A recent Supreme Court ruling paves the way for Biden to install someone new, allowing the president to fire the CFPB head at will.
The CFPB didn't comment on the likelihood that Kraninger would be replaced if Biden wins.
However, a spokeswoman defended Kraninger's tenure. Total consumer redress and relief in 2019 was the third-highest in bureau history and the number of new enforcement actions in 2020 are on pace to be the highest in five years, she said.
Those numbers are inflated, according to consumer advocates. In many cases, financial firms didn't have to pay penalties because the agency ultimately suspended or forgave them, advocates said. Consumer relief was also largely driven by a single case, involving an Equifax data-breach, an investigation that pre-dated Kraninger's tenure, said advocates.
They also point to the rollback of certain Obama-era rules, like one around payday loans, as evidence of a more lax watchdog.
Biden and vice presidential running mate Kamala Harris aren't making any personnel decisions pre-election, according to a spokesperson for their transition team.
But here's who is believed to be on a short list of possible directors to helm the consumer agency, according to CFPB experts and insiders, some of whom are privy to deliberations among the transition team. They requested anonymity to be able to speak openly about potential candidates.
Cordray, the first director of the CFPB, is thought to be a logical choice given his experience and knowledge of the bureau's inner workings.
As director, Cordray, a former Ohio attorney general, was generally thought to be aggressive in rulemakings and enforcement against Wall Street firms, lauded by Democrats and rankling some Republican lawmakers.
His roughly six-year tenure featured some blockbuster actions, including a $100 million fine imposed against Wells Fargo in 2016 for its scandal involving fake bank accounts set up for customers without their knowledge.

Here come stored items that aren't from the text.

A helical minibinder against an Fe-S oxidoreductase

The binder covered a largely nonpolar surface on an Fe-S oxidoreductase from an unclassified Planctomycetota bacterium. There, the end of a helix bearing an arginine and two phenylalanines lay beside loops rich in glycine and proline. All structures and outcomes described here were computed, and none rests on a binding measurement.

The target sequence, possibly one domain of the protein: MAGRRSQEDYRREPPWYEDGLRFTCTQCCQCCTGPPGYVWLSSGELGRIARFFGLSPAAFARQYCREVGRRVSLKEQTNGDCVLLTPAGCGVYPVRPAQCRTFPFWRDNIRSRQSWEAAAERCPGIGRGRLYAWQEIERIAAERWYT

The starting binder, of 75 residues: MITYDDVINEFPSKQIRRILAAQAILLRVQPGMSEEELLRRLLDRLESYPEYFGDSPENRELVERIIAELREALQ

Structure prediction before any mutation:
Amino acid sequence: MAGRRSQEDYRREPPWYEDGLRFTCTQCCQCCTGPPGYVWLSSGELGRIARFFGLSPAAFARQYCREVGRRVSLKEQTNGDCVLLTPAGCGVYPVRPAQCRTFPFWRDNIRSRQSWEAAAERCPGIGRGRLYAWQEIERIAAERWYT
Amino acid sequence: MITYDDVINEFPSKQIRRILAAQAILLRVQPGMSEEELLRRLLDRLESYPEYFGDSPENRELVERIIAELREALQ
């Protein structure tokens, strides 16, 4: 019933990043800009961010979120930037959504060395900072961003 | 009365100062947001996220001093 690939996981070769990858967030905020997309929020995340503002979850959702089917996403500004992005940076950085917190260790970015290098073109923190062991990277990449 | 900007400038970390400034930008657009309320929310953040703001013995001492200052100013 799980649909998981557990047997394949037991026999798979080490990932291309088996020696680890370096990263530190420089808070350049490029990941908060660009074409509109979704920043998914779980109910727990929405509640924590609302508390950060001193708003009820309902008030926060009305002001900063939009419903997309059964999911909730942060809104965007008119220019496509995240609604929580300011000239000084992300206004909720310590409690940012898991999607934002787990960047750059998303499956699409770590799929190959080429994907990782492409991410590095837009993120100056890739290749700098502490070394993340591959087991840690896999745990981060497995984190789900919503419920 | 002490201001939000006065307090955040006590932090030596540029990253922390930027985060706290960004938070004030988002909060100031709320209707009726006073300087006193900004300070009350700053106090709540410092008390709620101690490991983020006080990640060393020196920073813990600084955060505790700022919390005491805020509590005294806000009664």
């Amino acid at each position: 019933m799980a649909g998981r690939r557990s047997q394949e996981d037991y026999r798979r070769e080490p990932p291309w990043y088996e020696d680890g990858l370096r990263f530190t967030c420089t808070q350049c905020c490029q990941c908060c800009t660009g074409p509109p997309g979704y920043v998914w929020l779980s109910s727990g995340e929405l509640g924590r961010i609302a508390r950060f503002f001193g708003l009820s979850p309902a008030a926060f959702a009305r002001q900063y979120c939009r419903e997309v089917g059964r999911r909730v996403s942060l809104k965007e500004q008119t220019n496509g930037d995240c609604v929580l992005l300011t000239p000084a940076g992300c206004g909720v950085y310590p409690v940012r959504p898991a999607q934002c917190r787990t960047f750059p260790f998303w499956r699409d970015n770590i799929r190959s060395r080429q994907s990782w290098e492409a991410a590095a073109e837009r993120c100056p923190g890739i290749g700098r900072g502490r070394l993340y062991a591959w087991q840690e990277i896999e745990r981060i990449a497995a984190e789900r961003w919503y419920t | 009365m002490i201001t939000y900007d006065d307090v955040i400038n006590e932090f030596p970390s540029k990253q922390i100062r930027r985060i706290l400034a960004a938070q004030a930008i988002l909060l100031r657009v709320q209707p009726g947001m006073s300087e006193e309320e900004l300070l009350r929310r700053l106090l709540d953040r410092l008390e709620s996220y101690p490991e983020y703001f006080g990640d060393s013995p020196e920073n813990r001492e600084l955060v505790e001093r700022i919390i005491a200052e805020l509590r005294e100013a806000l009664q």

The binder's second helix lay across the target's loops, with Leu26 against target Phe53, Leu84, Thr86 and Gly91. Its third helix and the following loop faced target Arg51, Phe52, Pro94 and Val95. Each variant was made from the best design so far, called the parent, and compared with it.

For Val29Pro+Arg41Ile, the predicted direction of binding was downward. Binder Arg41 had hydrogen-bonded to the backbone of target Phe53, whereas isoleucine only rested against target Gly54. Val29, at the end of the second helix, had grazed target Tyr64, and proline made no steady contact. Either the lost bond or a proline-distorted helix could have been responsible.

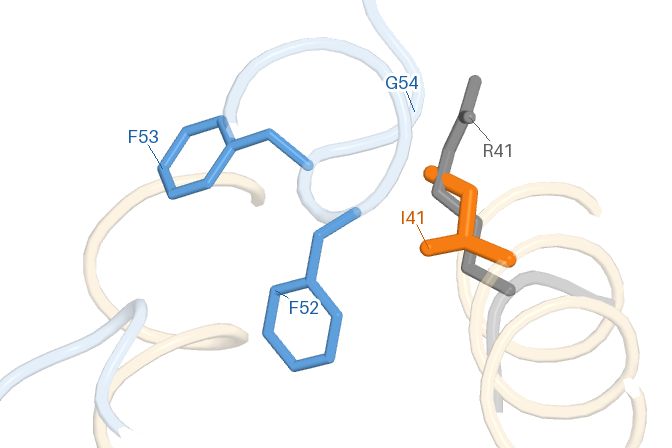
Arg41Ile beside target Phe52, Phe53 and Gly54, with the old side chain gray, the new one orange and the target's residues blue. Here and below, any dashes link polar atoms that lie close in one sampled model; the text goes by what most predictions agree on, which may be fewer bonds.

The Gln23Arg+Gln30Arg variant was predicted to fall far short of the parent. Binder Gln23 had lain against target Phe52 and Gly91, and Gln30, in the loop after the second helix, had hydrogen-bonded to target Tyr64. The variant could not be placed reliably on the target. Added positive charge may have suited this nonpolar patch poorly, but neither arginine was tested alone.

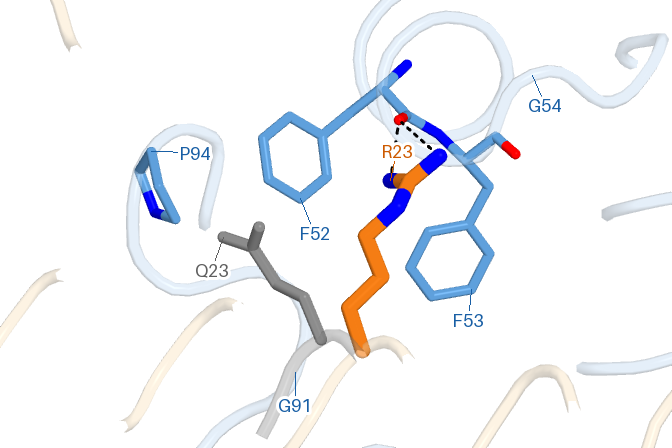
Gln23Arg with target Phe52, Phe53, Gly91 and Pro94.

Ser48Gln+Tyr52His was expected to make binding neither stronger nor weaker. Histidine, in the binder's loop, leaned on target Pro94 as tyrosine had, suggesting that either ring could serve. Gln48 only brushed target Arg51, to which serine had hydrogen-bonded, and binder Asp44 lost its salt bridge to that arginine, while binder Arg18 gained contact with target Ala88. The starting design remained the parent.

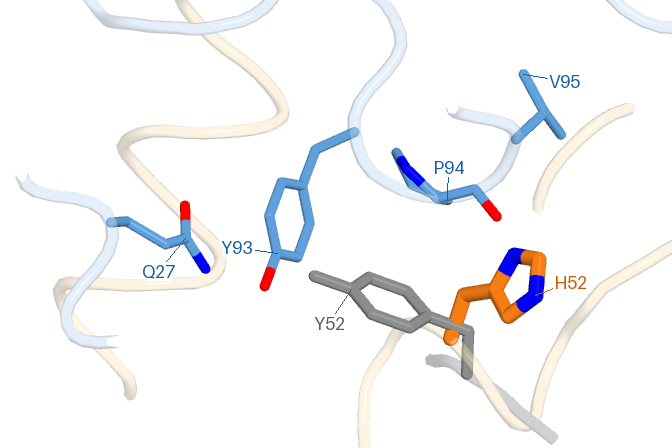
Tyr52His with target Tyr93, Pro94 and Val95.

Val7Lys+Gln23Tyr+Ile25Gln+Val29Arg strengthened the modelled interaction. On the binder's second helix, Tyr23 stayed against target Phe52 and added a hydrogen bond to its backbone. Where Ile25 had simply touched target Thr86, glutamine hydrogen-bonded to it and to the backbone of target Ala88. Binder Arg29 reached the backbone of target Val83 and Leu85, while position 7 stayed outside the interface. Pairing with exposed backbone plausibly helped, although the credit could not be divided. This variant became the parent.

He stepped down from his post in 2017 before the end of his term the following year, to run for governor of Ohio. (The Democrat ultimately lost the race to Republican Mike DeWine in 2018.)
Cordray declined comment on a potential appointment.
Rohit Chopra is a commissioner at the Federal Trade Commission and formerly served as assistant director at the CFPB until 2015.
Chopra joined the Treasury Department after the passage of Dodd-Frank to help launch the CFPB, where he oversaw the agency's student loan agenda and became its student loan ombudsman.
Chopra, who was confirmed to the FTC in 2018, later served as a special advisor to the Education Secretary to help in efforts around student loans.
"If there's a real short list, Rohit's name is always on it," according to one financial expert and former CFPB official.
Patrice Ficklin is the founding director of the CFPB's Office of Fair Lending and Equal Opportunity.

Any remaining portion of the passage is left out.